All, all is ready prepared. But these are only an indication. Everywhere we seem to be credited with an appetite for uniformities in bulk. In the industrial sphere, the urgency of making standard articles for the multitude has forced the hurried and ill-favored growth of vast corporations, “ trusts ” and “ monopolies.” In the dramatic, the combines, supplying the whole country with its run of melodramas, farces, comedies, and vaudeville performances, plead the generality of our taste. In the journalistic, we have the bright and shallow magazines boasting a million subscribers; also a daily press, even the best type of which gratifies the great average of us with a conventional line of exaggerations, fabrications, and vulgar sensationalisms. In the religious, the material and moral needs of the masses have given rise to forms of organized “ practical Christianity,” in which the orthodox, heterodox, and atheistic may join.

Indeed, the disease of democracy is upon us. We are a mass. Our appetite is for uniformities. It is clear that the “ much-too-many,” that canny coinage of the half-lunatic Nietzsche for the demos, dominates. But to what extent, and to what effect on individual character ? What influence to-day has the mere number of us on each of us ?

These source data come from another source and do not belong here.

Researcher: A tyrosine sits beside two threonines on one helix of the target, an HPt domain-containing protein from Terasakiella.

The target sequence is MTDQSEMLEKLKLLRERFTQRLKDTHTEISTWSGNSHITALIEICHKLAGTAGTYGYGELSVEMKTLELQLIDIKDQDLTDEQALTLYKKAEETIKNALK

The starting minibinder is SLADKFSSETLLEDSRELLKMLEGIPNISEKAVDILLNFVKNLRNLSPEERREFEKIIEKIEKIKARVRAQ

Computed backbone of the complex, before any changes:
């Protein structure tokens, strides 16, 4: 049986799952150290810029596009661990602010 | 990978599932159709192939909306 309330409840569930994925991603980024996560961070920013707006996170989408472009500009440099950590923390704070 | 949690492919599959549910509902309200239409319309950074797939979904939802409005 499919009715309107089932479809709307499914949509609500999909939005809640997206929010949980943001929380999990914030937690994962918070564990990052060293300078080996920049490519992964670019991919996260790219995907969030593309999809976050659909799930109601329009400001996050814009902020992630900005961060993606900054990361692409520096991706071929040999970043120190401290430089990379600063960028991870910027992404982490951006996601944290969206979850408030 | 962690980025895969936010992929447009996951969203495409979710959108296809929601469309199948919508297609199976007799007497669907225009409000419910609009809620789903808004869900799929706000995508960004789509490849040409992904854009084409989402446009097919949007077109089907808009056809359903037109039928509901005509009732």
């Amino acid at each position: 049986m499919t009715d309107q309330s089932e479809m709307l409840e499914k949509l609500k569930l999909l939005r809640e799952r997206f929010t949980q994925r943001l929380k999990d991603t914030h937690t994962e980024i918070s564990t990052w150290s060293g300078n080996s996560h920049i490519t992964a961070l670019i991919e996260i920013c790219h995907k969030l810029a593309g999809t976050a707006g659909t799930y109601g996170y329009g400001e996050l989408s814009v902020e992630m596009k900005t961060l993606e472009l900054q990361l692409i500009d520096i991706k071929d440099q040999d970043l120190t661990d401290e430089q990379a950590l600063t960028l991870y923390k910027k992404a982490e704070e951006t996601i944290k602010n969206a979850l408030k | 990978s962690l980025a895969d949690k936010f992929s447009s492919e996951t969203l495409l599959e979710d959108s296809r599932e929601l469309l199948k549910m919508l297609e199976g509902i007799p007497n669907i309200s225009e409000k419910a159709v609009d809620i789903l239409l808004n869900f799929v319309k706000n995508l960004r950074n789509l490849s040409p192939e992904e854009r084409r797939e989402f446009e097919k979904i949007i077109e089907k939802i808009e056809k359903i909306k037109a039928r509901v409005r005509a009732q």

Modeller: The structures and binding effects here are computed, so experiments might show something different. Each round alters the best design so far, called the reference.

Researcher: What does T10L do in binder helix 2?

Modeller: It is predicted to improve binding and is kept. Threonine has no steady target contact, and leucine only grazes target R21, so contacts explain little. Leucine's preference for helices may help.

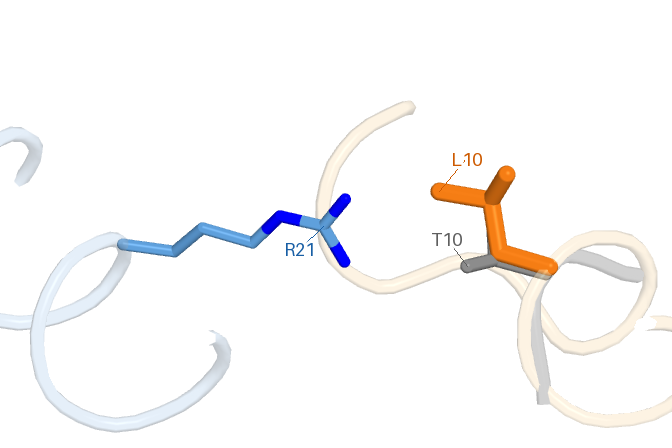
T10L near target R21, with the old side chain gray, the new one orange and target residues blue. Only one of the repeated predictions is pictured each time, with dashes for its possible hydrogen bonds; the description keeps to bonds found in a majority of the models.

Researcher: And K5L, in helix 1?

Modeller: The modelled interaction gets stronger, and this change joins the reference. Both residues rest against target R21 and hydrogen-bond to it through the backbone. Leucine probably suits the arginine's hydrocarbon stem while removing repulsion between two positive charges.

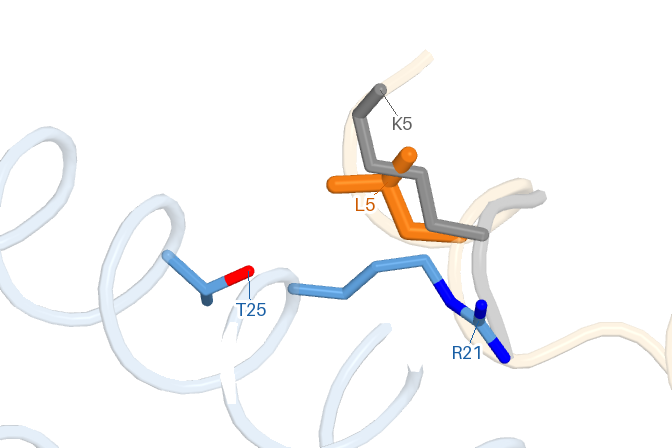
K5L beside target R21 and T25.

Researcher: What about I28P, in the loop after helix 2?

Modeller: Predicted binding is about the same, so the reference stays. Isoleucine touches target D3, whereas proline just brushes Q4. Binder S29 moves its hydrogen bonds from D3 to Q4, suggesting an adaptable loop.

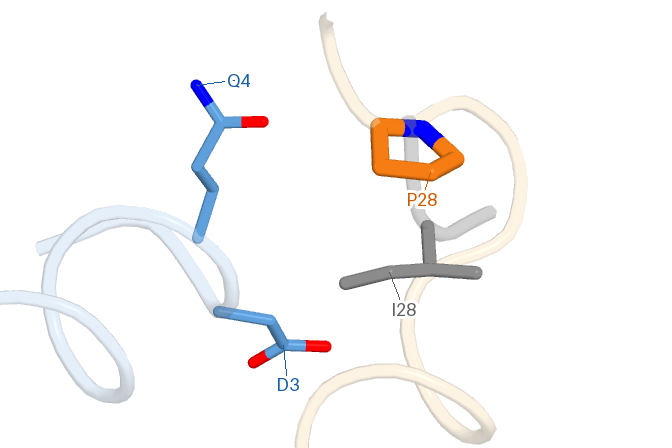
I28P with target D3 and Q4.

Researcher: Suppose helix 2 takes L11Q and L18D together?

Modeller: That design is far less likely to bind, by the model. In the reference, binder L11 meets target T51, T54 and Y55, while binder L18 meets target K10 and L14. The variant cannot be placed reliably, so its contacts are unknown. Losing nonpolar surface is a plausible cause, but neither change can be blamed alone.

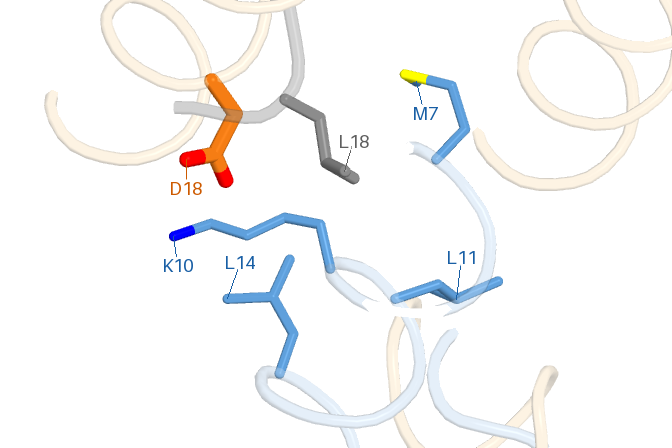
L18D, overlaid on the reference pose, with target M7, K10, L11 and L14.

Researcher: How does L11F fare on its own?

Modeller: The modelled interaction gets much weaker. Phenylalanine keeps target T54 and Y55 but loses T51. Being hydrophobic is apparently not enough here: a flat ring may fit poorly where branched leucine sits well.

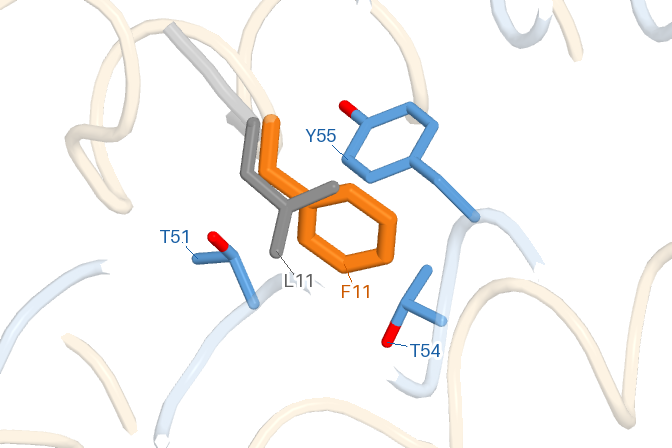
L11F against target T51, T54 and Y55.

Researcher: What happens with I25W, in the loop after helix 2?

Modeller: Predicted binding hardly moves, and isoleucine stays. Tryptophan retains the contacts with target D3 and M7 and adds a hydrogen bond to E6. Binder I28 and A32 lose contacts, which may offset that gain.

Of course, the attitude toward us of those who supply our real or fancied necessities is not conclusive. For them, we may be only a grand total, yet in our souls be lofty, alone, and sui generis. But the condition or position thus assigned to us by our servitors, whom our numbers have made so mighty, is important. Its summary alone is more than fanciful, because those servitors touch us at so many points; indeed, reflect us to a considerable depth. A course of study followed by a hundred thousand young men is no arbitrary schedule; it is not an isolated régime peculiar to our academies; it is a gauge of our national culture, and the demands of our life even to our frontiers. Sameness in our food, clothing, medicine, and musical performance, for illustration, need not be, but it may be, a sign of enslavement in more senses than one.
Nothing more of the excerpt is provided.